De antieke weg Trier-Nijmegen over Ombret en Hasselt doorkruiste het grondgebied van de gemeente. Een *tumulus van 70-90 n. Ch., waarvan de grafgiften zich bevinden in het Provinciaal Gallo-Romeins Museum te Tongeren, is bewaard. Hij werd onderzocht door de archeologische buitendienst van het Provinciaal Gallo-Romeins Museum te Tongeren in 1985. Mogelijk behoorde deze tumulus bij de villa, die zich op de Sassenbroekberg in het aangrenzende Broekom (Borgloon) bevond. Onder de tumulus bevonden zich graven uit het La Tène-tijdperk, wat wijst op een prehistorische occupatie.
Gutschoven behoorde tot het persoonlijke domein van de graven van Loon. Het wordt in leen gegeven aan de familie, die zich heren van Gutschoven noemen; zij waren eigenaar van een groot Loons leen, Overbroek, dat zich op het grondgebied van Gutschoven bevond; de heerlijkheid Gutschoven gaat achtereenvolgens over in handen van de families de Seraing (1390), van Alsteren (1517), en van Ess alias van Buysdael (1531).
In 1594 worden de heerlijke rechten door prinsbisschop Ernest de Bavière aan Thierry Wechter, eerste echtgenoot van Sophie de Hinnisdael, vrouwe van Gutschoven gegeven; vervolgens in het bezit van de families de Tollet (1617), de Blanckart (1711) en de Méan (XVIII). Ca.1670 begint Nicolas-Bernard Tollet, heer van Rijkel en Gutschoven met de bouw van een kasteel, dat wegens geldgebrek nooit afraakte, en weldra een ruïne werd.
Er functioneerde een laathof, van het Blockhuys genaamd.
Op juridisch gebied ressorteerde de schepenbank van Gutschoven onder het Oppergerecht van Vliermaal.
Gutschoven was een Loonse gemeente met een jaarlijks verkozen burgemeester.
Tijdens de oorlogen van Lodewijk XIV heeft het dorp vooral ca.1670 te lijden van militaire opeisingen.
De H.-Drie-Morenkerk of St.-Mauruskerk was een quarta-capella van de kerk van Borgloon en maakte oorspronkelijk deel uit van de parochie van Borgloon.

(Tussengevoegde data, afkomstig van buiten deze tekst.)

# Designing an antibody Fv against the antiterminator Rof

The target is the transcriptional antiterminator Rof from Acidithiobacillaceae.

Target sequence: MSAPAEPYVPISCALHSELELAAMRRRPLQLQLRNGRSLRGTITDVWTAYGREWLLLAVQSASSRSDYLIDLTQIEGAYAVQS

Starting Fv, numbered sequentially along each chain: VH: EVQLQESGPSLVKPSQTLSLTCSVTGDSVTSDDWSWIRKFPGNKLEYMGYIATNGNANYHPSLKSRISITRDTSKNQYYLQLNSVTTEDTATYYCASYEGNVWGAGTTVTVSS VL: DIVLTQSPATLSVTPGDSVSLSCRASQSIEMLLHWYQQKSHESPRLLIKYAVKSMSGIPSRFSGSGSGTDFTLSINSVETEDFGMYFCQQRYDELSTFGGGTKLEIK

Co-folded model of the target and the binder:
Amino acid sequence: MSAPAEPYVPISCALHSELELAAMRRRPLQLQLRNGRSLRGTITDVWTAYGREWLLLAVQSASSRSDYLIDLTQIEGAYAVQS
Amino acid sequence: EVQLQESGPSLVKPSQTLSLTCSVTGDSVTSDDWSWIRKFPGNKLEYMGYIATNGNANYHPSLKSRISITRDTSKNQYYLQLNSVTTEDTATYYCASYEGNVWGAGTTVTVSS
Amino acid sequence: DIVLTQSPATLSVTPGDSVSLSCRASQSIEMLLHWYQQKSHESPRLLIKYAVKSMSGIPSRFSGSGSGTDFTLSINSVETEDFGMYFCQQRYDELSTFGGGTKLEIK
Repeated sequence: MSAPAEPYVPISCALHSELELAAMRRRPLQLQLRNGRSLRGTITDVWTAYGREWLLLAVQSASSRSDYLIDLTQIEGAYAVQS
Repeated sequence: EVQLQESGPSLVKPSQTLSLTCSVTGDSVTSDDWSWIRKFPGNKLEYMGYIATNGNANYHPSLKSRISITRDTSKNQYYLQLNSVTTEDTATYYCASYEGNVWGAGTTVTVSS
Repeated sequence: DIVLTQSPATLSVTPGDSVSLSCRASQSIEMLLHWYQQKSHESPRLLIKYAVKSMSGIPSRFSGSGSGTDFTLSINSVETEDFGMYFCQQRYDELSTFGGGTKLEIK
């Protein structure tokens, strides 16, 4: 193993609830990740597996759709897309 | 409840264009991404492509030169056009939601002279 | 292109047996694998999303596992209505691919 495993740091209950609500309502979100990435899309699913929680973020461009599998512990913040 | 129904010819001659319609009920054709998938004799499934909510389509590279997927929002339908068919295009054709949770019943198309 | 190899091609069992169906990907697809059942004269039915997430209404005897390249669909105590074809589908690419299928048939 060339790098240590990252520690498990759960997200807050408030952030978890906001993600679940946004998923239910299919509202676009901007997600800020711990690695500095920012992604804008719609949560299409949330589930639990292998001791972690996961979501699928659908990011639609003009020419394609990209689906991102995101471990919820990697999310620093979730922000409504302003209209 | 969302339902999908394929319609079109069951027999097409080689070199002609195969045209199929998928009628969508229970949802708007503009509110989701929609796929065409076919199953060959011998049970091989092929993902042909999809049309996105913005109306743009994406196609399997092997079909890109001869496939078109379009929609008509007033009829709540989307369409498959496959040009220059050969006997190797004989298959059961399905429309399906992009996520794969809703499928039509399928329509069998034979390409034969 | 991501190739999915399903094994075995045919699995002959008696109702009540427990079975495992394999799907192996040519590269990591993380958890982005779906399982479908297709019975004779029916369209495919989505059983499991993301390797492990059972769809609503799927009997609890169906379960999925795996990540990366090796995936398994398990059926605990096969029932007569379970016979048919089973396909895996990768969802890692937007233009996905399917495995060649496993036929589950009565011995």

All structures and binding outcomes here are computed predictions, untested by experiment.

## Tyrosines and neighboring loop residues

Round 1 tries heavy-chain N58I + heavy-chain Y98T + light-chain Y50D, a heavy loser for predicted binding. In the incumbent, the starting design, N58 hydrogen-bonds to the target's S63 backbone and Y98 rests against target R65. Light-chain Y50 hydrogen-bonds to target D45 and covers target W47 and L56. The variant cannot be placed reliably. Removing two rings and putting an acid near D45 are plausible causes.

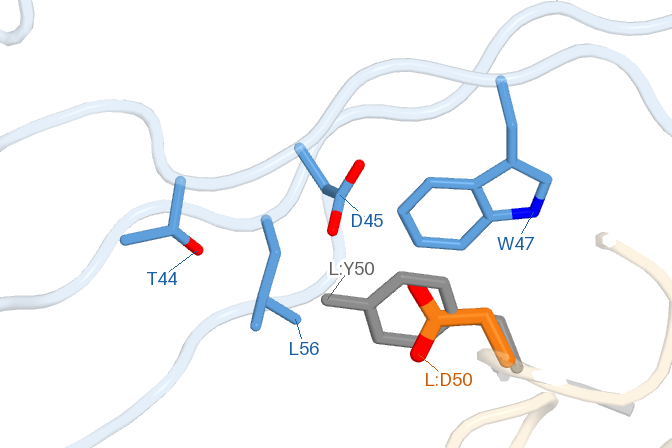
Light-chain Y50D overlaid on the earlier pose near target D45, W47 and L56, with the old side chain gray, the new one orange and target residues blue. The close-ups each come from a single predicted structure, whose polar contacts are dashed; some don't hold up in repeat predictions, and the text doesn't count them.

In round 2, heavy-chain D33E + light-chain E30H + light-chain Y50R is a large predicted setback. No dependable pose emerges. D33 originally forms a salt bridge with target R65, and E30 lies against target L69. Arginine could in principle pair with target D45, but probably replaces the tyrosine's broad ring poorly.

In 1021 wordt het patronaatsrecht en de tienden door prinsbisschop Volbodo aan het O.-L.-Vrouwekapittel van Huy geschonken. De kerk had het dooprecht.
Gutschoven is steeds een landbouwdorp geweest. Het gebrek aan tewerkstelling buiten de landbouw deed het bevolkingsaantal dalen t.o.v. dat van 1900. Meer dan de helft van de actieve bevolking is forens.
Het dorp telde in XVIII B, cf. Ferrariskaart (1771-77), vijf grote gesloten hoeven. De oudste bebouwing is geconcentreerd rondom de kerk, in het N.-gedeelte van de Nieuwe Steenweg, en aan de aansluitdende Wijngaardstraat, wat het dorp het uitzicht geeft van een straatdorp. Dit straatdorp volgt op de O.-valleirand de loop van de Wijerbeek, waaraan de nederzetting waarschijnlijk ontstond. Recente uitbreiding van de bebouwing aan de Nieuwe Steenweg, de Bekstraat en de Gutschovenstraat.
Oppervlakte: 278 ha. Aantal inwoners: 292 (1970).